Z cząsteczki powstali
Ewolucja Układu Słonecznego i Wszechświata
Widoki na daleką przyszłość naszej planety są marne. W miarę spalania wodoru Słońce będzie zmniejszało swoją gęstość, temperaturę, natomiast zwiększało objętość. W końcu, gdy po 5 mld lat zapasy paliwa termojądrowego się wyczerpią, zamieni się w czerwonego olbrzyma. Wchłonie trzy pierwsze planety, w tym Ziemię. Biosfera zostanie wysterylizowana miliard lat wcześniej.

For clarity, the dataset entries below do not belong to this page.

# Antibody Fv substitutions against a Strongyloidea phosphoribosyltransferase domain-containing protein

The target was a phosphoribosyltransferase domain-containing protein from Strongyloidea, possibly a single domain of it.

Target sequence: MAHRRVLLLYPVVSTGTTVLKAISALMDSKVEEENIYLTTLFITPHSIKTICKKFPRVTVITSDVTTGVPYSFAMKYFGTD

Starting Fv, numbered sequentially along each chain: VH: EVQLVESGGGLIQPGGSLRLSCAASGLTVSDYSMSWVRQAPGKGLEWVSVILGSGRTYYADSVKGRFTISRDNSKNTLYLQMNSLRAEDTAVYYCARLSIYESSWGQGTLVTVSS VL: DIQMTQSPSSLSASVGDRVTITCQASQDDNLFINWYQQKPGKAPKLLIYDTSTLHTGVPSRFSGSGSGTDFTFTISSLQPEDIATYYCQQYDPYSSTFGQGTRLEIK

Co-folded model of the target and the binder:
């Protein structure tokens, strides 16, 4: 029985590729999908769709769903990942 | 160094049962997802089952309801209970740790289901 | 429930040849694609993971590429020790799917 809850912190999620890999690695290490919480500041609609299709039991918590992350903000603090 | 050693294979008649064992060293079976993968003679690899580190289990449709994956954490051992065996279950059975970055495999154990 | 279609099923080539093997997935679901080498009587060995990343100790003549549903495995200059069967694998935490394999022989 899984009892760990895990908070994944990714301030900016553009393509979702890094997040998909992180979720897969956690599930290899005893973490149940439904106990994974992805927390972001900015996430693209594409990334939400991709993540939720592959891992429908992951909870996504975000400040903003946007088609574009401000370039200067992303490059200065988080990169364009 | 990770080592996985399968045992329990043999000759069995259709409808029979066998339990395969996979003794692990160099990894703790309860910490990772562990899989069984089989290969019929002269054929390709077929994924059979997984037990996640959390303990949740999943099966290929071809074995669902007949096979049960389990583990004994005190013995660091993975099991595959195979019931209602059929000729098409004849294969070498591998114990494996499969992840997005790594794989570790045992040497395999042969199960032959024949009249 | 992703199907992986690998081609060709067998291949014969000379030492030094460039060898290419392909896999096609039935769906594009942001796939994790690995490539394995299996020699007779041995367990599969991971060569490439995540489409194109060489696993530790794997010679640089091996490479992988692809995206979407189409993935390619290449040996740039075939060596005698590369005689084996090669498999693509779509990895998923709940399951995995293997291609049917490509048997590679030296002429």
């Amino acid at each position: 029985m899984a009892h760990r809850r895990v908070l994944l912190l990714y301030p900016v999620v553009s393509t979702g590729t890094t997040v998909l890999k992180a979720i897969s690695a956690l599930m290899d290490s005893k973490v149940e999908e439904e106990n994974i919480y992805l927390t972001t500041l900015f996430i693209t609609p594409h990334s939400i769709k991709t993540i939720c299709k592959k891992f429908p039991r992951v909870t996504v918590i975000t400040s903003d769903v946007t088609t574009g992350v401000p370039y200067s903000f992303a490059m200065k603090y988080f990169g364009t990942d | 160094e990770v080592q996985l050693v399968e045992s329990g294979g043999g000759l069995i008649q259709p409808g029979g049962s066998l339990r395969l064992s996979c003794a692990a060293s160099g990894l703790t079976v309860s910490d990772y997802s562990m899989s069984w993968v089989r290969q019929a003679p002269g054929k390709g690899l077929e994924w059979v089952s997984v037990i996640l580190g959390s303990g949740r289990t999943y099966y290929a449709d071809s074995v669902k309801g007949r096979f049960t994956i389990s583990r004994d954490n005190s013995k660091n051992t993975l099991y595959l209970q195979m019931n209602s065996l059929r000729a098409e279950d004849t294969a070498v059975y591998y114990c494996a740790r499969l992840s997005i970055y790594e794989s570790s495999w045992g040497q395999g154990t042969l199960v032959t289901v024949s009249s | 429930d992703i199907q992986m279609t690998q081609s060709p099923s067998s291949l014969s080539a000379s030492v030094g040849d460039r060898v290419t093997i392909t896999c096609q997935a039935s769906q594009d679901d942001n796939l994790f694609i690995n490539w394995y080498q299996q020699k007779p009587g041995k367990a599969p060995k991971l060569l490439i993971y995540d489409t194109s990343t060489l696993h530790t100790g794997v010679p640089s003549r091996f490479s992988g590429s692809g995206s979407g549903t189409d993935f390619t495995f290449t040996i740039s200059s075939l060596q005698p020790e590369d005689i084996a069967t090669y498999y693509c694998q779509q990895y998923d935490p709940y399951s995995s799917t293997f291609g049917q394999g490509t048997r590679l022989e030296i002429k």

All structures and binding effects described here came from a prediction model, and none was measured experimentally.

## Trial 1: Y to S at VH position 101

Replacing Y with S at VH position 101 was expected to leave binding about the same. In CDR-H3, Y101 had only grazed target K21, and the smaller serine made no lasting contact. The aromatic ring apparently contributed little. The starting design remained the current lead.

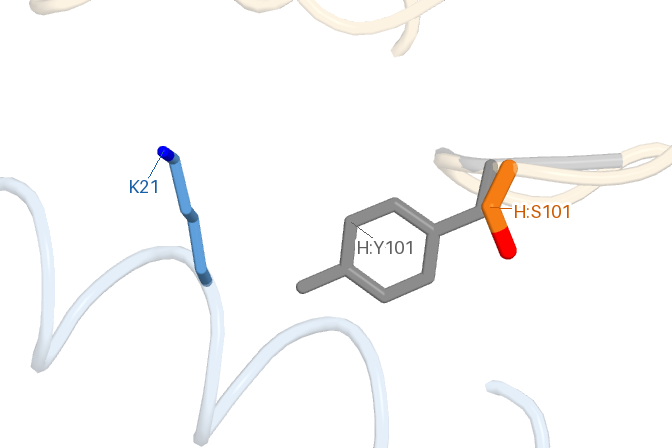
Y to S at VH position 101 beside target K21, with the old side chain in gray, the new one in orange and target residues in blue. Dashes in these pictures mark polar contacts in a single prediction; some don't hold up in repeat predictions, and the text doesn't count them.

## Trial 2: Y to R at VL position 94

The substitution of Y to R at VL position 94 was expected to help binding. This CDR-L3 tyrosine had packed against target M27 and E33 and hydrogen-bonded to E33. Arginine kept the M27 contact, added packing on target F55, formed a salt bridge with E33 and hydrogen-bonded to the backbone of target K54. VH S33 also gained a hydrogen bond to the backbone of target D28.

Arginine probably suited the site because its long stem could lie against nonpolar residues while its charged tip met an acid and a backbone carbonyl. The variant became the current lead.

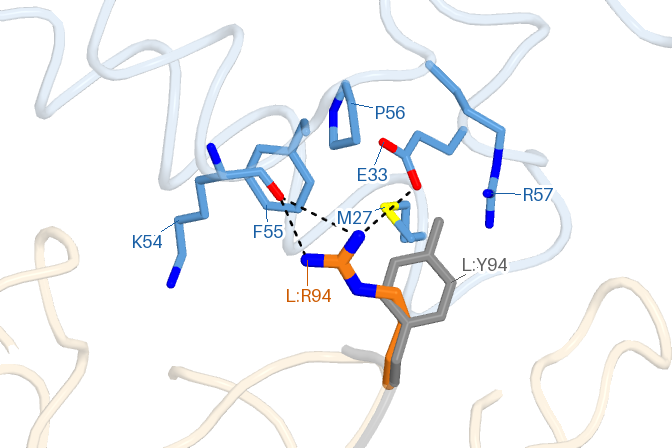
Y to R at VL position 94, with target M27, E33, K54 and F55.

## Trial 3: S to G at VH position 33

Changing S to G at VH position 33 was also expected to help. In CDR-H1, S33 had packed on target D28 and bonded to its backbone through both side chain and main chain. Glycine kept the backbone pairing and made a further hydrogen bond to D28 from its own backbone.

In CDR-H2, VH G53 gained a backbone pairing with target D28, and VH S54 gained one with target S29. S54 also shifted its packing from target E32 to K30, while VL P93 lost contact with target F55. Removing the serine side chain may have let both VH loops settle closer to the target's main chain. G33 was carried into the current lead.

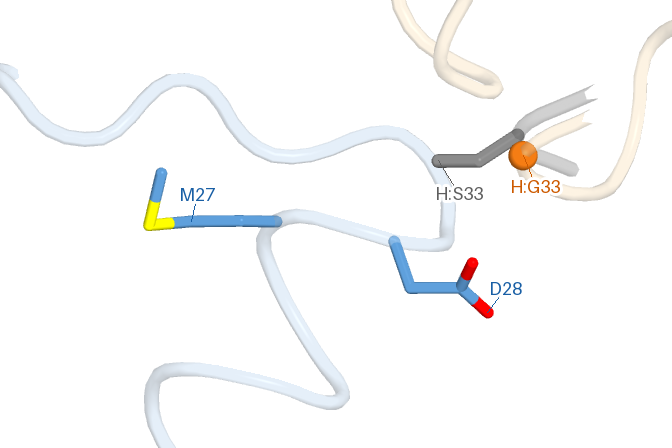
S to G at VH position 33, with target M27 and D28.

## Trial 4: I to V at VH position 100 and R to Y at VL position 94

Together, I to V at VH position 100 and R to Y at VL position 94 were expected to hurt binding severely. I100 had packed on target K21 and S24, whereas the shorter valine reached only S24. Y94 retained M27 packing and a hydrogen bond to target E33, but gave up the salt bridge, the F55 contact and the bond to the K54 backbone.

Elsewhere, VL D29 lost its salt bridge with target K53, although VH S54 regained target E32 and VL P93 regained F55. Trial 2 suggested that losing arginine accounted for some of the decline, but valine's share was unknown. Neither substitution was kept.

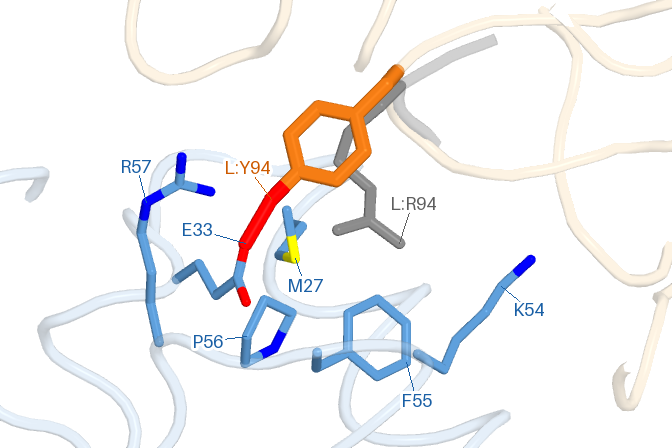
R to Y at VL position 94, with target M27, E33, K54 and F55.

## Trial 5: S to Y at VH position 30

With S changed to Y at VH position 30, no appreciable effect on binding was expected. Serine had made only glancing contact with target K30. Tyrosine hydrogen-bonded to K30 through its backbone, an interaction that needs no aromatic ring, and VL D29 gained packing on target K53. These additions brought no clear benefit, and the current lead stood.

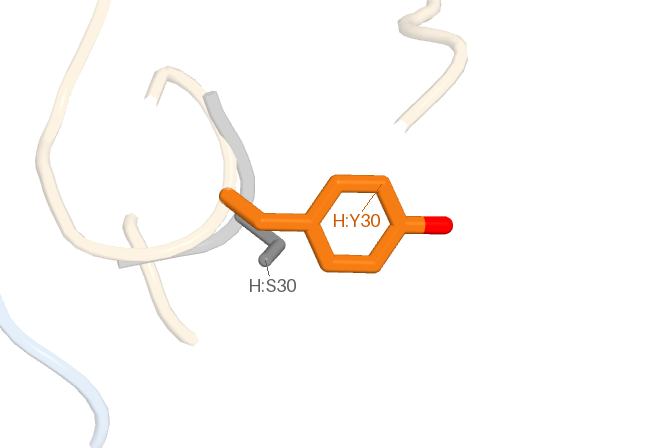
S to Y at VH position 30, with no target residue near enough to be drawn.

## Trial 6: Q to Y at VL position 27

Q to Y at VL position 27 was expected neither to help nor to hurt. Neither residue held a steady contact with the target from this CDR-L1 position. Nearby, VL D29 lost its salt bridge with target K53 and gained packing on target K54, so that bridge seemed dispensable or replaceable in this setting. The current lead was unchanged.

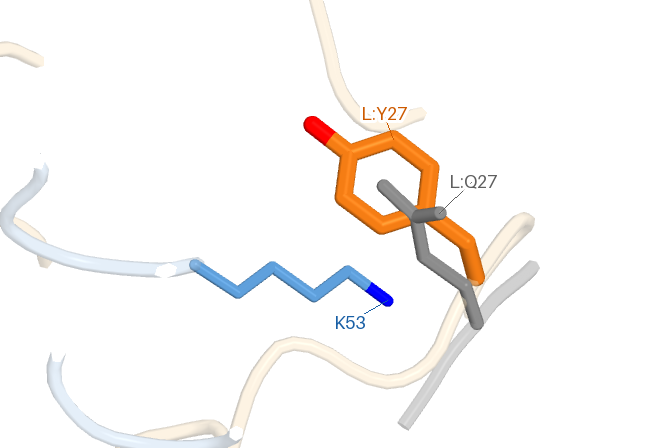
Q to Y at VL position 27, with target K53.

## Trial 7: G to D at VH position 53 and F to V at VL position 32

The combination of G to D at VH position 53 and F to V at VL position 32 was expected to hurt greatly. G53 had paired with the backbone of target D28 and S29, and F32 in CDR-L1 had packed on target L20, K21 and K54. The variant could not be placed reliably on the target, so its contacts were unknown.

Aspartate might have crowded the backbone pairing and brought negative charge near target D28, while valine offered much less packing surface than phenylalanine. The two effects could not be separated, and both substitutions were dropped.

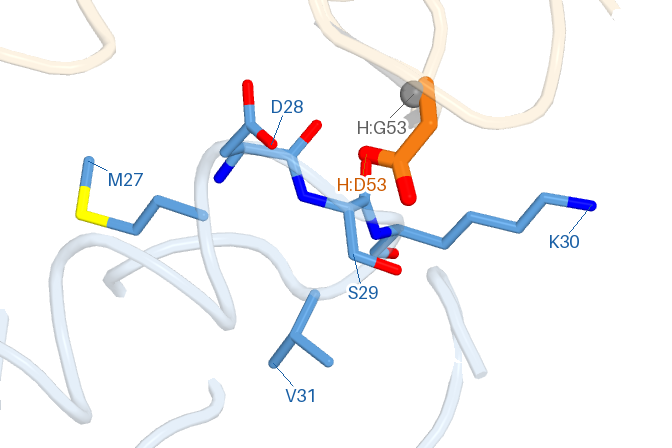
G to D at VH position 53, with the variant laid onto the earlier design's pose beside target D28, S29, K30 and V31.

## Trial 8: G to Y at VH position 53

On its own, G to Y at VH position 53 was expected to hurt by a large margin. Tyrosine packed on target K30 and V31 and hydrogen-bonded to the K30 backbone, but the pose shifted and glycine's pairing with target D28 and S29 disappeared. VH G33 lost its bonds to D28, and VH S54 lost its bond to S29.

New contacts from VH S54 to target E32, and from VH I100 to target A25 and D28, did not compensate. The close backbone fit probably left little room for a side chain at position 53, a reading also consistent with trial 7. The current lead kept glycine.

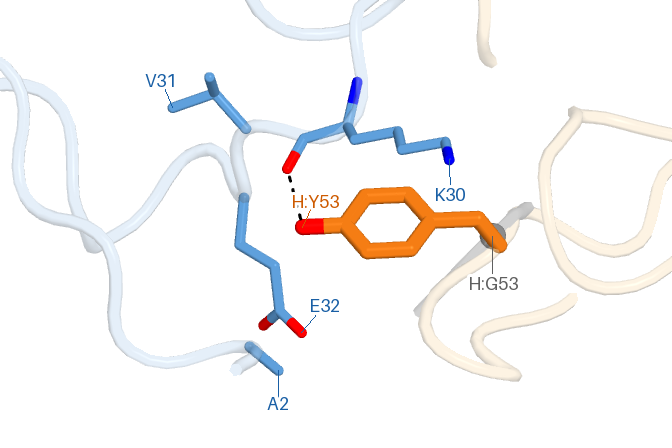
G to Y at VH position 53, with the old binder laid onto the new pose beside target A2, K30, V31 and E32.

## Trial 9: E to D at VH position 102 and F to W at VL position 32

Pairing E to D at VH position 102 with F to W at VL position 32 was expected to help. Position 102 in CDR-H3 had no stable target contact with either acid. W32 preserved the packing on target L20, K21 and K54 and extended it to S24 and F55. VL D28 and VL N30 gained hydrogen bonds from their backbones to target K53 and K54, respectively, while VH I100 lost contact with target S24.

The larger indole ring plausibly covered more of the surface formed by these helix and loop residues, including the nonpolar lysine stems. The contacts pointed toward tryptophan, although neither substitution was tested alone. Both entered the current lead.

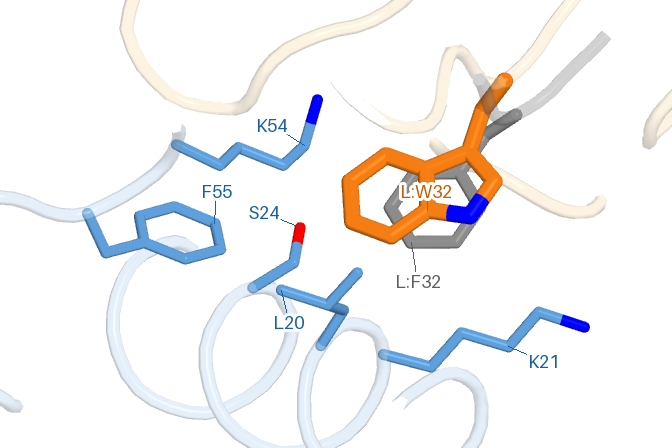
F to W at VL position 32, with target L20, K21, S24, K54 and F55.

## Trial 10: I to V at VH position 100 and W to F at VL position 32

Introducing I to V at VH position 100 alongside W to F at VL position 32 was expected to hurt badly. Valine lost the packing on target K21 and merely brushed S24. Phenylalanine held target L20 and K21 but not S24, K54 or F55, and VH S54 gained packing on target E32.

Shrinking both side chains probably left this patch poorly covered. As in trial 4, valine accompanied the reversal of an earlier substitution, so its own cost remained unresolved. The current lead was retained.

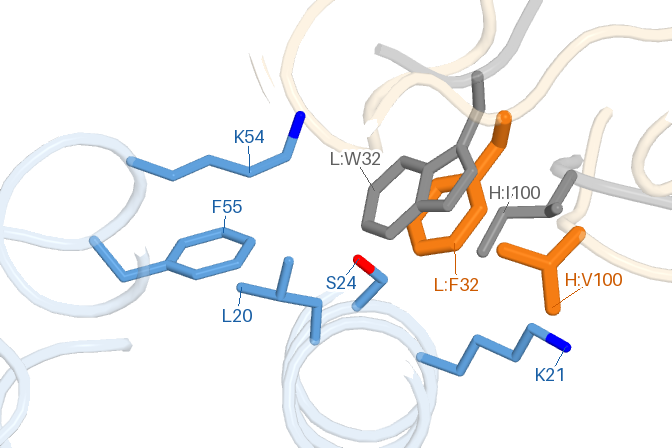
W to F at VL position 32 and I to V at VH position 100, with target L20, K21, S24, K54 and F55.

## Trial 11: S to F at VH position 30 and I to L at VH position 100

Przed tym losem może uchronić Ziemię przypadek. Pęczniejące Słońce może wytrącić planetę z pierwotnej orbity. Prawdopodobnie to zaledwie odroczenie wyroku. Ostatecznie nasza planeta i tak spadnie na Słońce (o ile wcześniej nie wpadnie na nią Mars, wytrącony ze swej orbity przez Merkurego, który swym nie do końca przewidywalnym zachowaniem rozstraja cały chronograf Układu Słonecznego – przed czym ostrzegają w niedawnym „Nature” Jacques Laskar i Mickaël Gastineau z Observatoire de Paris).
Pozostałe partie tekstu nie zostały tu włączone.